天,难道他真要被她迷惑了?不,他堂堂的党卫军上将怎能败在一个婊.子手上?一思及此,他手上的动作便变得粗暴起来。
“啊……好痛!”伊莲呻吟了声,他才稍稍放松她。
“如果这样呢?”他改以轻柔的爱抚,大拇指依附着那花苞,就着她浅浅淌出的滑液在顶端时而捏紧,时而放松,娴熟地撩逗着她,灼热的唇贴着她的雪胸,开始吸吮起来。
“嗯”她的娇吟似魔咒,一声声击乱了古德里安的心智。他男性粗糙的手掌按住她裸露的雪胸,一手嬉戏着她嫩滑的女性,灼热的呼息渐渐粗重,全数喷拂在她柔嫩的耳际。
他掹一探舌,舔舐她娇柔的耳坠……
“你真好本领。”他的长指探着她湿濡的秘处,引发伊莲更急促的喘息。
单纯如她,完全听不出他话语中的鄙夷,只是发自内心地说:“你非要这么……这么地对我吗?”她已经别无所求。
古德里安撇唇肆笑,灵巧的手指衔住她湿漉漉的穴口磨蹭,答非所问,“我已弄得你舒服、浑身发软了?”
“好热……”她口中逸出细碎的吟哦。
“哪儿热了?”他粗嗄地问道,醇厚的嗓音徐缓催眠着她。
伊莲怯柔地红着脸,只知摇头。
“敞开腿,让我爱你。”他的指头使坏地往里一顶,卡在她紧窒的穴口。
“啊”伊莲小脸臊红,他说……爱她?就为这句话,她毫无保留地将自己交出,怯生生地将雪白的大腿张开。她闭上限,这是一种满心的托付,只愿博君怜……

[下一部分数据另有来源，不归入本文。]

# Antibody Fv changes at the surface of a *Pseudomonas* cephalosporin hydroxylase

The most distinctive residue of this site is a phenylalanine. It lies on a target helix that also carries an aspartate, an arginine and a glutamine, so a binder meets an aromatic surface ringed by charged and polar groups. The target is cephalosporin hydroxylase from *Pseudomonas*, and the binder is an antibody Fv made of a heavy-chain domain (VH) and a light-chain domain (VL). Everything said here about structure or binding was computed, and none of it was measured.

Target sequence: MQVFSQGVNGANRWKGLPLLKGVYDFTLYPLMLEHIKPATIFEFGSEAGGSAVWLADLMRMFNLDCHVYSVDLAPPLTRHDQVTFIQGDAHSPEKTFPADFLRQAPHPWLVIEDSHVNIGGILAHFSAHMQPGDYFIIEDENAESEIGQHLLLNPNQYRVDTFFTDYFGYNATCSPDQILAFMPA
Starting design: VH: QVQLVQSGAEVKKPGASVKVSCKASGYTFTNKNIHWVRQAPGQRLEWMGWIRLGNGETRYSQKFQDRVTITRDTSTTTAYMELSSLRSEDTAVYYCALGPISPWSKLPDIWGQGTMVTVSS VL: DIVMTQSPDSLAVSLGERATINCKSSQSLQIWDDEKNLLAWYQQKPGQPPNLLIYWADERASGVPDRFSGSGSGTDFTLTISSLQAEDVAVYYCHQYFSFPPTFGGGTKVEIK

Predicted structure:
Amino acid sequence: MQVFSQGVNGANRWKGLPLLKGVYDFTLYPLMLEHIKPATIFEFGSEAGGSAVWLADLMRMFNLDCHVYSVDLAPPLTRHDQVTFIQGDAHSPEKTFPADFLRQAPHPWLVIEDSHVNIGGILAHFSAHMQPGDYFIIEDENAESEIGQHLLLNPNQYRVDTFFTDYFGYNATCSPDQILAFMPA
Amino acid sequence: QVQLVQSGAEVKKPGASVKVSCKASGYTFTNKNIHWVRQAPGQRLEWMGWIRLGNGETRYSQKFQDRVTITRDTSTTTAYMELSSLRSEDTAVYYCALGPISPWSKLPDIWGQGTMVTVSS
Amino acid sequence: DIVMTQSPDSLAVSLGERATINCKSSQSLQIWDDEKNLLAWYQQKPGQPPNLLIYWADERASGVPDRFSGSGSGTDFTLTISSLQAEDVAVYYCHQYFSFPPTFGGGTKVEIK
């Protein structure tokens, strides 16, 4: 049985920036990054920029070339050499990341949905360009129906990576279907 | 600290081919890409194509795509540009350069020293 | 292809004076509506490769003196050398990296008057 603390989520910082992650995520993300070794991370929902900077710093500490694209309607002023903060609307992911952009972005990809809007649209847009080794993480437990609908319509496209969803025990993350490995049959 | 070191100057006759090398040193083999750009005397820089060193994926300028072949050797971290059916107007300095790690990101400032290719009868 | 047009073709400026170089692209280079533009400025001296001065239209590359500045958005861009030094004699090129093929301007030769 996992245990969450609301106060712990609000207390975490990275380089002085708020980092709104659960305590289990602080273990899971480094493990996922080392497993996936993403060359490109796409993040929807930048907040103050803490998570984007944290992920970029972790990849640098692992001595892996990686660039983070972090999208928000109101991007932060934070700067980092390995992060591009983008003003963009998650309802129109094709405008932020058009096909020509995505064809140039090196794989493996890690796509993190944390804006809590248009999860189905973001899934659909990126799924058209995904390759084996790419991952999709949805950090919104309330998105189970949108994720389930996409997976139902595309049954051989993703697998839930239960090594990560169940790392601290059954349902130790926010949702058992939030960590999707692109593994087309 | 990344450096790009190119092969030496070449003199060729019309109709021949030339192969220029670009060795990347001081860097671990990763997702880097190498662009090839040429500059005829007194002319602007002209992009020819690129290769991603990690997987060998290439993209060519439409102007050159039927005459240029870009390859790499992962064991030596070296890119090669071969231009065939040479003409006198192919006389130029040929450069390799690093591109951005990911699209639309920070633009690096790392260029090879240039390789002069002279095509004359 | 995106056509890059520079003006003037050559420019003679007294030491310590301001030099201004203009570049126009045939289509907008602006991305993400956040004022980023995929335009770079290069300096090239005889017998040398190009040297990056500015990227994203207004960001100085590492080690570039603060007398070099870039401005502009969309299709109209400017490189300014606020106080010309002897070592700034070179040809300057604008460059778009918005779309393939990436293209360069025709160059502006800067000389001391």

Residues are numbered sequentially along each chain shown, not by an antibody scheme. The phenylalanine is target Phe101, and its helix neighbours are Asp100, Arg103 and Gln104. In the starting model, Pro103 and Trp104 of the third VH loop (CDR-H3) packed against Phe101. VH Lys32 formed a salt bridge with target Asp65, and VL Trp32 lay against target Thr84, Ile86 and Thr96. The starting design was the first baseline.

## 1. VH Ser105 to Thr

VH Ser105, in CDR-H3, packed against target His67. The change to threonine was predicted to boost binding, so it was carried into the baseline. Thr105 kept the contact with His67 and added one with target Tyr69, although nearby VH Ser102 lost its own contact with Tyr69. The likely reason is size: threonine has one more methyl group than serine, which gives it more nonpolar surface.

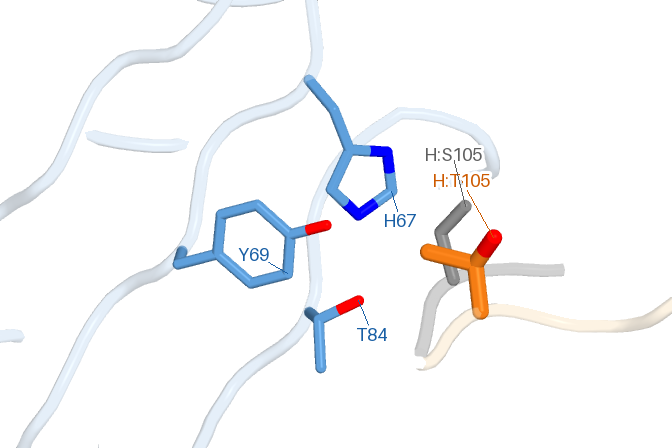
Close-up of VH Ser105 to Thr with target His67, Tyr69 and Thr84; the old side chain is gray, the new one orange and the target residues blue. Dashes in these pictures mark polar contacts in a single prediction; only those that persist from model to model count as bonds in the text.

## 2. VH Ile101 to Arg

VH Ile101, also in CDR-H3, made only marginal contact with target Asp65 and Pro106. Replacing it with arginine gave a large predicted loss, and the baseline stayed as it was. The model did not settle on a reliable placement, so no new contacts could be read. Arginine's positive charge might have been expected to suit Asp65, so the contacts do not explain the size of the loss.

古德里安勾起残冷的唇角,阳刚的脸部线条更散发出勃怒,眼底含着嗜血的快感,目光胶着在她脆弱纤柔的肉体上。
他蛮横的指尖倏然深戳,箝入她抽搐不断的窄穴中她呼疼了声,那陌生的尖锐痛楚几乎撕裂了她的灵魂!他却将她的蹙眉视为“装模作样”,忽地又探进一指恶意撑开它,不停在其中掠夺、抽拽。